On Wednesday, May 16, 2012 9:06:12 AM UTC-4, Ben Noordhuis wrote:
> > Thanks, Ben - I figured you'd be the one to pick this up. (btw - how do
> you
> > pronounce your name?)
>
> 'North house' is a close enough approximation. :-)
>
Thanks for clearing that up for everyone. Maybe that can go in the group
FAQ? :o)
>
> > The reason I think it may be a bug is that the output of the test script
> > (sans assertion) is as follows:
> >
> > Tue May 15 2012 19:21:53 GMT-0700 (PDT)
> > 1326405600000 Thu Jan 12 2012 14:00:00 GMT-0500 (EST)
> > 1326405600000 Thu Jan 12 2012 17:00:00 GMT-0500 (EST)
> >
> > Two dates have identical getTime() values but different hours with the
> > *same* tzinfo (EST). Regardless of which TZ is the current one, that
> should
> > never happen, correct? It's a matter of internal consistency; one of
> those
> > lines has got to be wrong. (The bottom line is correct; the date appears
> to
> > be parsed as though the TZ is still America/LA)
>
> Yes, that's a V8 bug. It's mostly* fixed in master.
>
> Your example still won't work quite right (the assertion will fail)
> unless you `export TZ="America/New_York"` before running the script.
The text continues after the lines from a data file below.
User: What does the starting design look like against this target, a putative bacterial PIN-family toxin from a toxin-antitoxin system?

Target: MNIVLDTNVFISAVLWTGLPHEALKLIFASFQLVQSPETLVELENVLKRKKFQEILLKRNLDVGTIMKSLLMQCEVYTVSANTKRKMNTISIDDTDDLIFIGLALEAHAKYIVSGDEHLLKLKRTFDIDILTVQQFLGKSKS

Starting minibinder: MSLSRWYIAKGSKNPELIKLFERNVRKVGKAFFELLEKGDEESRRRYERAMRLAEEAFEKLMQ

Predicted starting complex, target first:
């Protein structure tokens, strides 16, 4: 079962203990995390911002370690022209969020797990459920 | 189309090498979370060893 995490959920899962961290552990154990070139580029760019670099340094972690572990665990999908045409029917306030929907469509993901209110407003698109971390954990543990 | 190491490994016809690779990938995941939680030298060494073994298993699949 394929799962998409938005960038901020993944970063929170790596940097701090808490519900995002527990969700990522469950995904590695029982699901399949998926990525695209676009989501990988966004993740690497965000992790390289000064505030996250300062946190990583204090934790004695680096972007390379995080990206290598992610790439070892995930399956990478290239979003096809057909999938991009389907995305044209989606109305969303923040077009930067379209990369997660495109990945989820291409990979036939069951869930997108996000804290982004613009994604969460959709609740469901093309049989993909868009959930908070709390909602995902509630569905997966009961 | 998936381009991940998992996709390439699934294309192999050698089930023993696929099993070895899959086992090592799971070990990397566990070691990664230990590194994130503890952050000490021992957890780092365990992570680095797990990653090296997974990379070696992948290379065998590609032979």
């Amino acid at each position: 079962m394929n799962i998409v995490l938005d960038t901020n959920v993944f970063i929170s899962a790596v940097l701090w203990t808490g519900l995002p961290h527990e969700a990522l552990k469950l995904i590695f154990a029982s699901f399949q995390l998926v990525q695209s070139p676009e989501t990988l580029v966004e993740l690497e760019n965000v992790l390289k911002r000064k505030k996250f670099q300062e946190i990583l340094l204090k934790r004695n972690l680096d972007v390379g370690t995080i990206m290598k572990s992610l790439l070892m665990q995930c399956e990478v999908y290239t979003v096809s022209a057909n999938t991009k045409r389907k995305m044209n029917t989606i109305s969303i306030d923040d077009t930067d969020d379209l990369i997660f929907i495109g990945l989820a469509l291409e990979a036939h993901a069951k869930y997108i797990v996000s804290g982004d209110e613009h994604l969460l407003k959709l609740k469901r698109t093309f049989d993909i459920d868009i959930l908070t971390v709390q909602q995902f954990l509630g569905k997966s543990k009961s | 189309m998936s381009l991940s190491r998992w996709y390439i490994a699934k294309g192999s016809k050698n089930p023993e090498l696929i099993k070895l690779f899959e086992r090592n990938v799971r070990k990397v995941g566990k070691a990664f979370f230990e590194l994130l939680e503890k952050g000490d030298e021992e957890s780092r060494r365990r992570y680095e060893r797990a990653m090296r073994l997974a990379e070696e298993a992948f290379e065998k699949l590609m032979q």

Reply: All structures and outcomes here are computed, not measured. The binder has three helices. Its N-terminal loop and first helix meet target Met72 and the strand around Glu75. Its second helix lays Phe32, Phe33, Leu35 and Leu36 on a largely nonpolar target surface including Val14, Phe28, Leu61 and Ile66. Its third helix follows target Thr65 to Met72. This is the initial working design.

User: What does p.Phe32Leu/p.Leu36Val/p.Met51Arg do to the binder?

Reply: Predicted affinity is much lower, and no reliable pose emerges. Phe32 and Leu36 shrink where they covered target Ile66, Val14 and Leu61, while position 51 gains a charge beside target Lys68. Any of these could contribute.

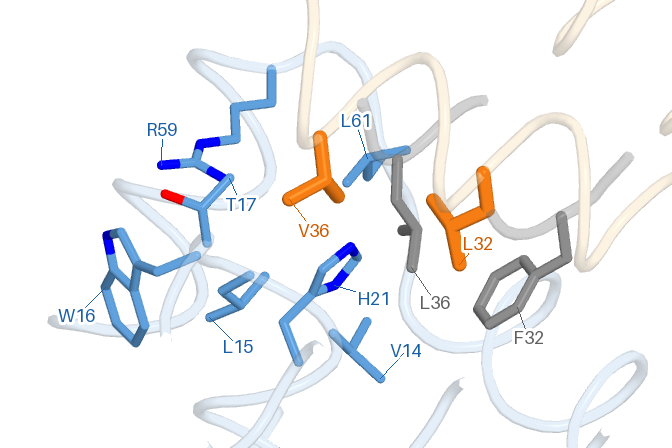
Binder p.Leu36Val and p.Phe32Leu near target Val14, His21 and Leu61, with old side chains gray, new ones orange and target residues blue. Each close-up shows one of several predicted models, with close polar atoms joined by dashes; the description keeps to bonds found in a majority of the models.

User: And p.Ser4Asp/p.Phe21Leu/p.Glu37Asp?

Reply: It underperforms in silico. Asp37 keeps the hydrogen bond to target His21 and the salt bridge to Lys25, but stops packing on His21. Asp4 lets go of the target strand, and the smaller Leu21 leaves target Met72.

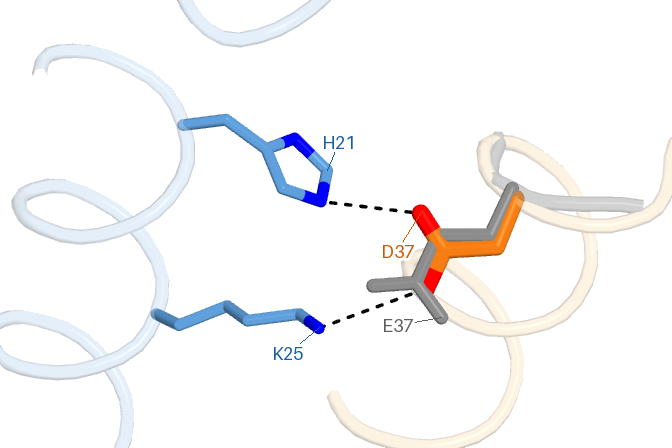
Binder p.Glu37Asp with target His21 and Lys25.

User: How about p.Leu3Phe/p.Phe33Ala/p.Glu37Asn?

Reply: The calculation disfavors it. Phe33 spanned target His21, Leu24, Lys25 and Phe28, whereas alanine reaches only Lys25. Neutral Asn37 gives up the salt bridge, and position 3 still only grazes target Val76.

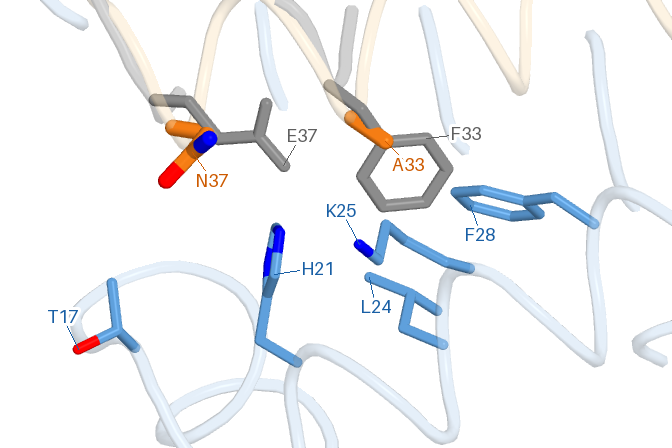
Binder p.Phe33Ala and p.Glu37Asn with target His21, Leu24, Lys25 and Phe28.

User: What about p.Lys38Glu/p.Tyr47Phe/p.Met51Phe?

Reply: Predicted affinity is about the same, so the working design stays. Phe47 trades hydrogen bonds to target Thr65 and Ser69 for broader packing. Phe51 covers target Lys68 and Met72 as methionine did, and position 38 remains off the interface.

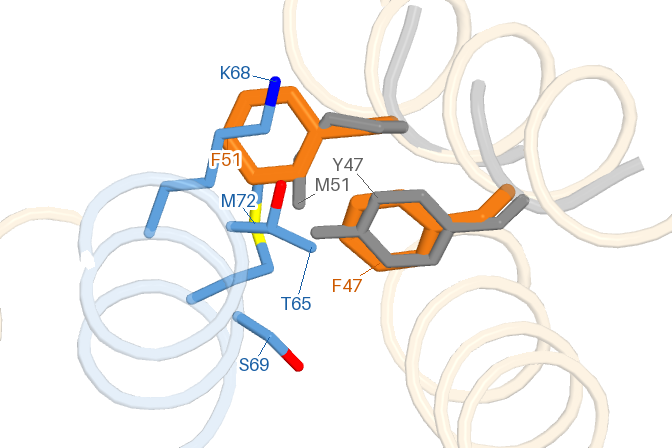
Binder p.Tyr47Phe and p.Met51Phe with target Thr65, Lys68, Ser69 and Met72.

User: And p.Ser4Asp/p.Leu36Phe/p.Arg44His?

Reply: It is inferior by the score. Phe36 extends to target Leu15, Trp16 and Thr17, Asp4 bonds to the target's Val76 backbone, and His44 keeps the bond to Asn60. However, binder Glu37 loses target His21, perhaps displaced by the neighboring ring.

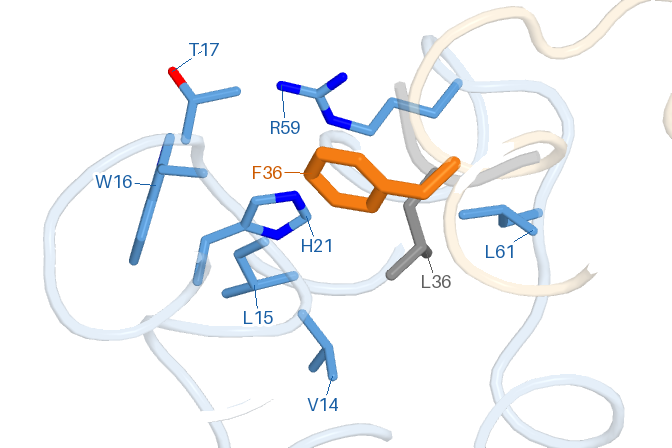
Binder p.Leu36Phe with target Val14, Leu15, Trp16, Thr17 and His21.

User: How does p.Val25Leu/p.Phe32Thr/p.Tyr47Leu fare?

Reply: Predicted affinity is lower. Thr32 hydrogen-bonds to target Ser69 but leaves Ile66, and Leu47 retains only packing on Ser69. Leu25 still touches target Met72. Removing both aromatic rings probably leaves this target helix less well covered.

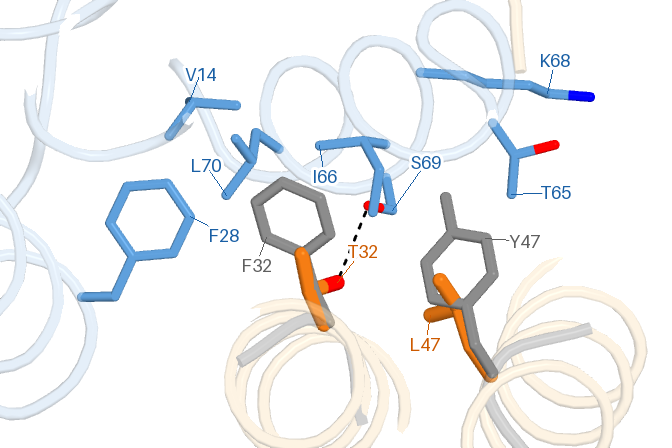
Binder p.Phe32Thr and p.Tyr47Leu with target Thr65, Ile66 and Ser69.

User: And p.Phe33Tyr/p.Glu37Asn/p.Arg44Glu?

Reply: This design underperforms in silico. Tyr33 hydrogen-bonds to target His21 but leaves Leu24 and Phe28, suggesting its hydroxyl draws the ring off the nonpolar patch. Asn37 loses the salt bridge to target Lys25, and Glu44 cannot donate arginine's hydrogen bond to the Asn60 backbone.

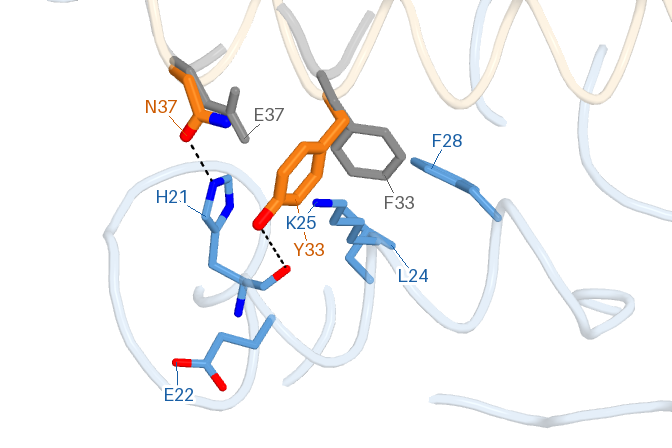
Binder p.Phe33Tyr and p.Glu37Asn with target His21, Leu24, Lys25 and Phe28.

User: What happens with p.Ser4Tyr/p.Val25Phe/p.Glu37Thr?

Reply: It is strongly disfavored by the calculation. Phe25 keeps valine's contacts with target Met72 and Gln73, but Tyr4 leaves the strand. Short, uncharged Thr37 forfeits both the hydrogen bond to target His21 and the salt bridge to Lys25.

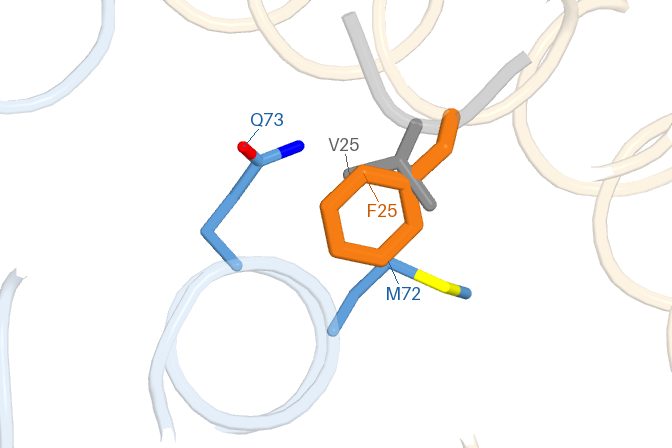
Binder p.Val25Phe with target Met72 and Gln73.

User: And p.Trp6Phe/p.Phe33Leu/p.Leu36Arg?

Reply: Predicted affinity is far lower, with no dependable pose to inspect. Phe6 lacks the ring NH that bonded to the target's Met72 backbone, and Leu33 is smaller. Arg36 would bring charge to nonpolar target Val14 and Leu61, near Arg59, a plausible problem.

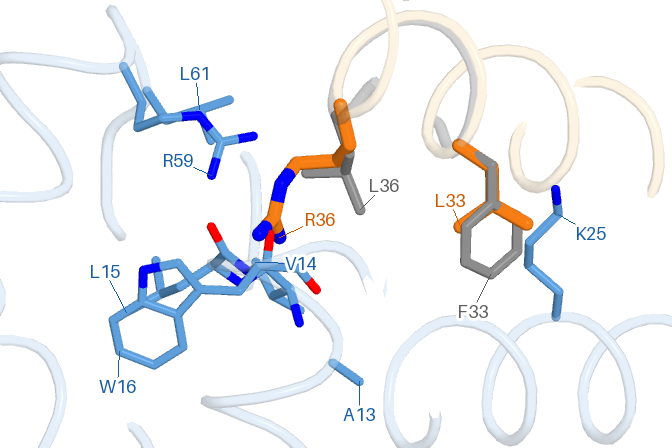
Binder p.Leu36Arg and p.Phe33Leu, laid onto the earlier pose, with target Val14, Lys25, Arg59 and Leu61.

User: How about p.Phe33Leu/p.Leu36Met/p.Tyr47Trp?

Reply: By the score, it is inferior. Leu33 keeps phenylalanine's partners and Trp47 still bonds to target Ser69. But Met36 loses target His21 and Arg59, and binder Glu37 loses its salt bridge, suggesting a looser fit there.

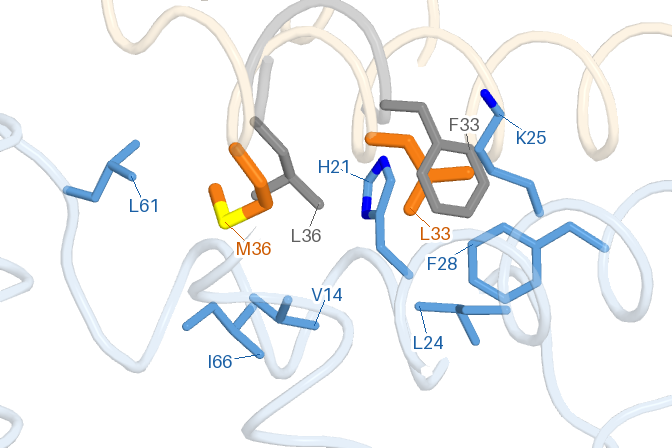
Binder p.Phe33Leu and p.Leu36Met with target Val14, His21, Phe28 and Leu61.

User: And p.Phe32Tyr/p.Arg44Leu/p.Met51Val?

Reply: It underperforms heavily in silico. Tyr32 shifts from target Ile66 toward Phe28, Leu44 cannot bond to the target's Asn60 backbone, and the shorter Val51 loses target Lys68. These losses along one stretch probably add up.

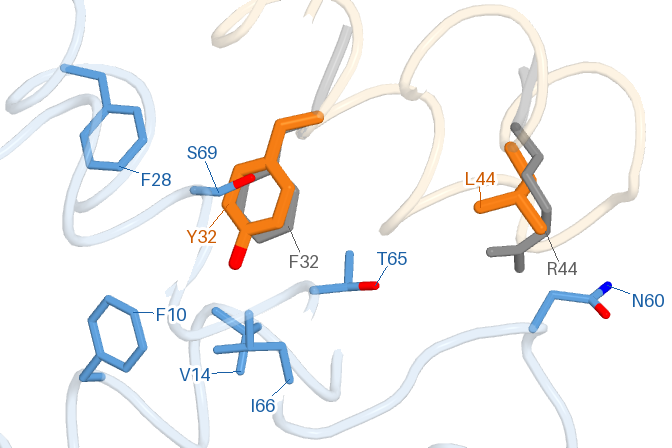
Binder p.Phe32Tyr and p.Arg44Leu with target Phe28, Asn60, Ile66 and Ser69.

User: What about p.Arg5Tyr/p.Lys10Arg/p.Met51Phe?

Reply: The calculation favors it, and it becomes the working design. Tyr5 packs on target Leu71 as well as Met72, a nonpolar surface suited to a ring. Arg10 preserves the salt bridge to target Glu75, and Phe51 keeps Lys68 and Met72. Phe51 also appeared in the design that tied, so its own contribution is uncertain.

> That can't really be helped, I'm afraid.
>
> * There is still a bug in timezone handling on Solaris.
>
Good to know. I've abandoned my dumb approach and am now using node-time
(which appears to have some oddities of its own lurking in the corner
cases).
I figured something must be caching the TZinfo; here's a script that shows
some perplexing behavior on OS X:
var d;
console.log(new Date().toString());
process.env.TZ = 'America/Los_Angeles';
d = new Date('2012-1-12 02:00 PM');
console.log(new Date().toString());
process.env.TZ = "America/New_York";
d = new Date('2012-1-12 02:00 PM');
console.log(new Date().toString());
process.env.TZ = 'America/Los_Angeles';
d = new Date('2012-1-12 02:00 PM');
console.log(new Date().toString());
process.env.TZ = 'America/Chicago';
d = new Date('2012-1-12 02:00 PM');
console.log(new Date().toString());
process.env.TZ = 'Hongkong';
d = new Date('2012-1-12 02:00 PM');
console.log(new Date().toString());
process.env.TZ = "America/New_York";
d = new Date('2012-1-12 02:00 PM');
console.log(new Date().toString());
When run with $TZ == undefined, I *usually* get:
Wed May 16 2012 17:06:22 GMT-0400 (EDT)
Wed May 16 2012 14:06:22 GMT-0700 (PDT)
Wed May 16 2012 14:06:22 GMT-0700 (PDT)
Wed May 16 2012 14:06:22 GMT-0700 (PDT)
Wed May 16 2012 14:06:22 GMT-0700 (PDT)
Wed May 16 2012 14:06:22 GMT-0700 (PDT)
Wed May 16 2012 14:06:22 GMT-0700 (PDT)
But every now and then I get:
Wed May 16 2012 17:10:14 GMT-0400 (EDT)
Wed May 16 2012 14:10:14 GMT-0700 (PDT)
Wed May 16 2012 17:10:14 GMT-0400 (EDT)
Wed May 16 2012 17:10:14 GMT-0400 (EDT)
Wed May 16 2012 17:10:14 GMT-0400 (EDT)
Wed May 16 2012 17:10:14 GMT-0400 (EDT)
Wed May 16 2012 17:10:14 GMT-0400 (EDT)
And on rare times I get:
Wed May 16 2012 17:09:25 GMT-0400 (EDT)
Wed May 16 2012 14:09:25 GMT-0700 (PDT)
Wed May 16 2012 14:09:25 GMT-0700 (PDT)
Wed May 16 2012 14:09:25 GMT-0700 (PDT)
Wed May 16 2012 16:09:25 GMT-0500 (CDT)
Thu May 17 2012 05:09:25 GMT+0800 (HKT)
Wed May 16 2012 17:09:25 GMT-0400 (EDT)
Which I'd normally think was a race condition somewhere, but it's not
apparent to me where there'd be a race. For added fun you can export TZ=GMT
or something to spice it up; it's just stochastic as hell.